Endothelial injury is a central feature of vascular disease induced by cigarette smoking and may act as a precursor for future atherosclerosis. Using forearm occlusion plethysmography, we studied the vascular responses to methacholine (an endothelium-dependent vasodilator) and sodium nitroprusside (an endothelium-independent vasodilator) infused into the brachial artery of 35 long-term cigarette smokers and 16 nonsmoking subjects. NG-monomethyl-L-arginine (L-NMMA), a stereospecific inhibitor of nitric oxide production, was used to inhibit synthesis of nitric oxide in the endothelium. The reactive hyperemic response at peak and during recovery to the temporary interruption of forearm blood flow was also compared between groups. Smokers had elevated carboxyhemoglobin levels compared with nonsmokers (5.1 +/- 2.1% vs 0.8 +/- 0.4%; p < 0.001). No differences were found in the peak or late hyperemic responses between groups. In smokers, the incremental infusions of methacholine and sodium nitroprusside increased forearm blood flow from 3.6 +/- 1.2 to 12.9 +/- 9.0 ml.min-1 x 100 ml-1 and from 4.0 +/- 1.5 to 9.3 +/- 4.0 ml.min-1 x 100 ml-1, respectively, compared with 3.2 +/- 1.0 to 13.5 +/- 5.6 ml.min-1 x 100 mL-1 and from 2.9 +/- 0.7 to 8.6 +/- 4.2 ml.min-1 x 100 ml-1 in nonsmoking subjects (p = NS).

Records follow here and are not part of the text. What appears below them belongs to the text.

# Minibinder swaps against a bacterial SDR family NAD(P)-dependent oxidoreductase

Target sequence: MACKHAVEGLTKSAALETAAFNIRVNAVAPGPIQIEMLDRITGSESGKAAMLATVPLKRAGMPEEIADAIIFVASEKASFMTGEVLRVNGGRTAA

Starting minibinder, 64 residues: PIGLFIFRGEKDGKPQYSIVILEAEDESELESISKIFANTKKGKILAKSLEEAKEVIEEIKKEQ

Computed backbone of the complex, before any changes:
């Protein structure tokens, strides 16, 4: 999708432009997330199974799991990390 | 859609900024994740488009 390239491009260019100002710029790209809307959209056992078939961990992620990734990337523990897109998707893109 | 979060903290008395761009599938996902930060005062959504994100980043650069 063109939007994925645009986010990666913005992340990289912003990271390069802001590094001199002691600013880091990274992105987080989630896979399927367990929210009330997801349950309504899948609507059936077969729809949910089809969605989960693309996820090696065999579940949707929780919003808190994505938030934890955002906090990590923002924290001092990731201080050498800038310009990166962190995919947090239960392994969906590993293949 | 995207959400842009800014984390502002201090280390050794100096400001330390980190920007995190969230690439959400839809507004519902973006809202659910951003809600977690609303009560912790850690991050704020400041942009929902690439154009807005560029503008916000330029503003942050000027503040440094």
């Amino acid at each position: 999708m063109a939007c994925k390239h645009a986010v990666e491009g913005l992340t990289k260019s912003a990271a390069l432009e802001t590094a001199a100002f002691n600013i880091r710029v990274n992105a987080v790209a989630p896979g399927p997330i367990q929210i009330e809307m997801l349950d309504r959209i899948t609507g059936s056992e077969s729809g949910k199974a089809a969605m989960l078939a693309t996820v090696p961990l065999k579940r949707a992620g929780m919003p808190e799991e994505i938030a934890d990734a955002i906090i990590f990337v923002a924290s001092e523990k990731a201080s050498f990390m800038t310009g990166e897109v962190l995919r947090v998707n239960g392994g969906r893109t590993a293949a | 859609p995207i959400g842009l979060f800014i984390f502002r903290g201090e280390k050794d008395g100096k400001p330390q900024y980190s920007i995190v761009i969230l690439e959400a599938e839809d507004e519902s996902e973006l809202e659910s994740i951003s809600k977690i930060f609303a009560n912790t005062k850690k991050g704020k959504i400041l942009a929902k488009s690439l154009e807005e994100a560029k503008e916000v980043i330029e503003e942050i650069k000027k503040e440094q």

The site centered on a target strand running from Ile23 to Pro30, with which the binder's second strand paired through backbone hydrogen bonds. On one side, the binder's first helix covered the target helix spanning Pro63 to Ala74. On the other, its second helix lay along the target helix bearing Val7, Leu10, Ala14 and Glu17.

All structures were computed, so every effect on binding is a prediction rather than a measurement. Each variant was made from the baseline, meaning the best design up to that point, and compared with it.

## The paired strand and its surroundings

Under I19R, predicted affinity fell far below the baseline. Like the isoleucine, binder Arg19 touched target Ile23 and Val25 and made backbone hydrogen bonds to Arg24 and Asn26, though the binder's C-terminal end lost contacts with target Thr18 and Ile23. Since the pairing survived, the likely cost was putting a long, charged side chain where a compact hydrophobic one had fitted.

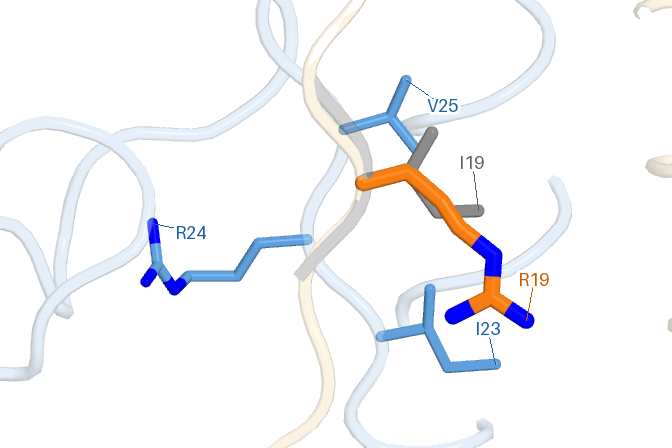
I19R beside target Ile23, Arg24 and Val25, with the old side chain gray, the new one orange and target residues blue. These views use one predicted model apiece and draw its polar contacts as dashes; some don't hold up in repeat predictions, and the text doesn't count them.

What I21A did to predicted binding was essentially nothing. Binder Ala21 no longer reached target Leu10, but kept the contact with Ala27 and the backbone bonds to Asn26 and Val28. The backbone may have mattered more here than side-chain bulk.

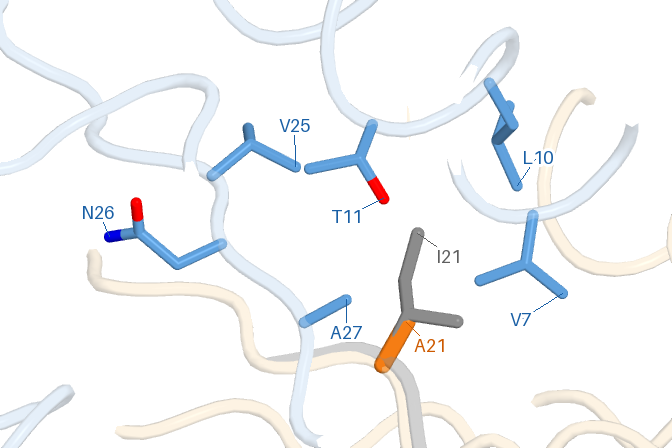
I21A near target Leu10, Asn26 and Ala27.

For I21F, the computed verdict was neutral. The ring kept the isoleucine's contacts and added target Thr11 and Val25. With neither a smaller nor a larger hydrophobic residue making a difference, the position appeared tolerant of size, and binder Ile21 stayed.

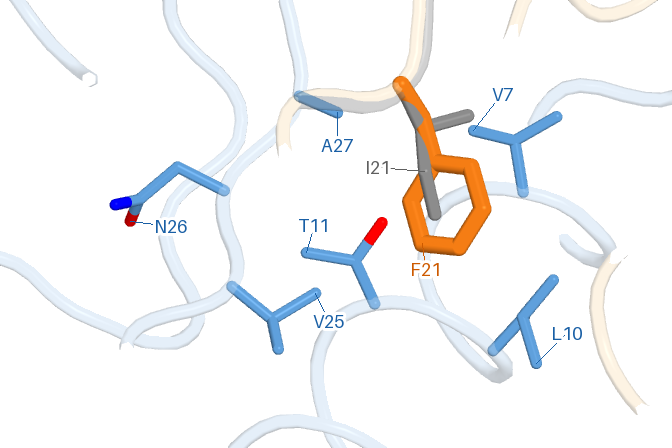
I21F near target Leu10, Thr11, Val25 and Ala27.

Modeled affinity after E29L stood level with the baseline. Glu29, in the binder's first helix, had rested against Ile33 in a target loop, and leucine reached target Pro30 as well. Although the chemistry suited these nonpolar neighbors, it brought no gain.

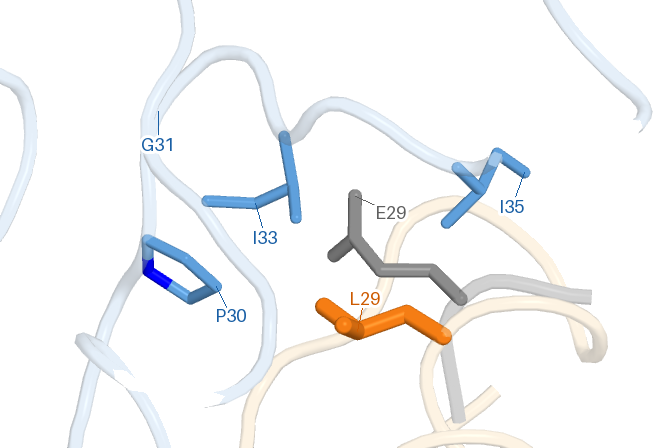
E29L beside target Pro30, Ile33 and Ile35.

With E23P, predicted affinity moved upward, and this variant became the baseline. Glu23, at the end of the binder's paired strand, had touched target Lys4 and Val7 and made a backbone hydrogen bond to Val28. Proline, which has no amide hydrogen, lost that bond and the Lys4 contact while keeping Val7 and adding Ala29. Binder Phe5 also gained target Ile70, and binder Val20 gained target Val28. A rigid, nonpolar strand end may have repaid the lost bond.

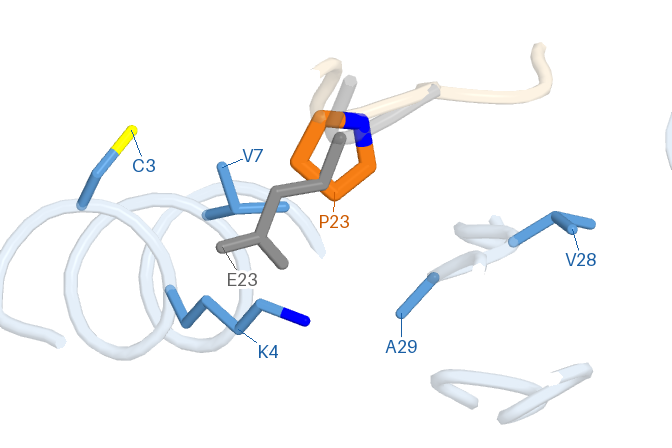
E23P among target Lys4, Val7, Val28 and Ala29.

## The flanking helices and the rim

L-NMMA (4 mumol/min for 5 minutes) significantly reduced forearm blood flow in both smokers and nonsmokers from 4.1 +/- 1.4 to 3.4 +/- 1.2 ml.min-1 x 100 ml-1 and 3.8 +/- 0.7 to 2.3 +/- 0.5 mL.min-1 x 100 ml-1, respectively (p < 0.01 for both); and the decrement in forearm blood flow in nonsmokers was significantly greater than that recorded in smoking subjects (p < 0.05). In this study, long-term cigarette smokers exhibited an impairment in basal, but not stimulated, nitric oxide-mediated vasodilation.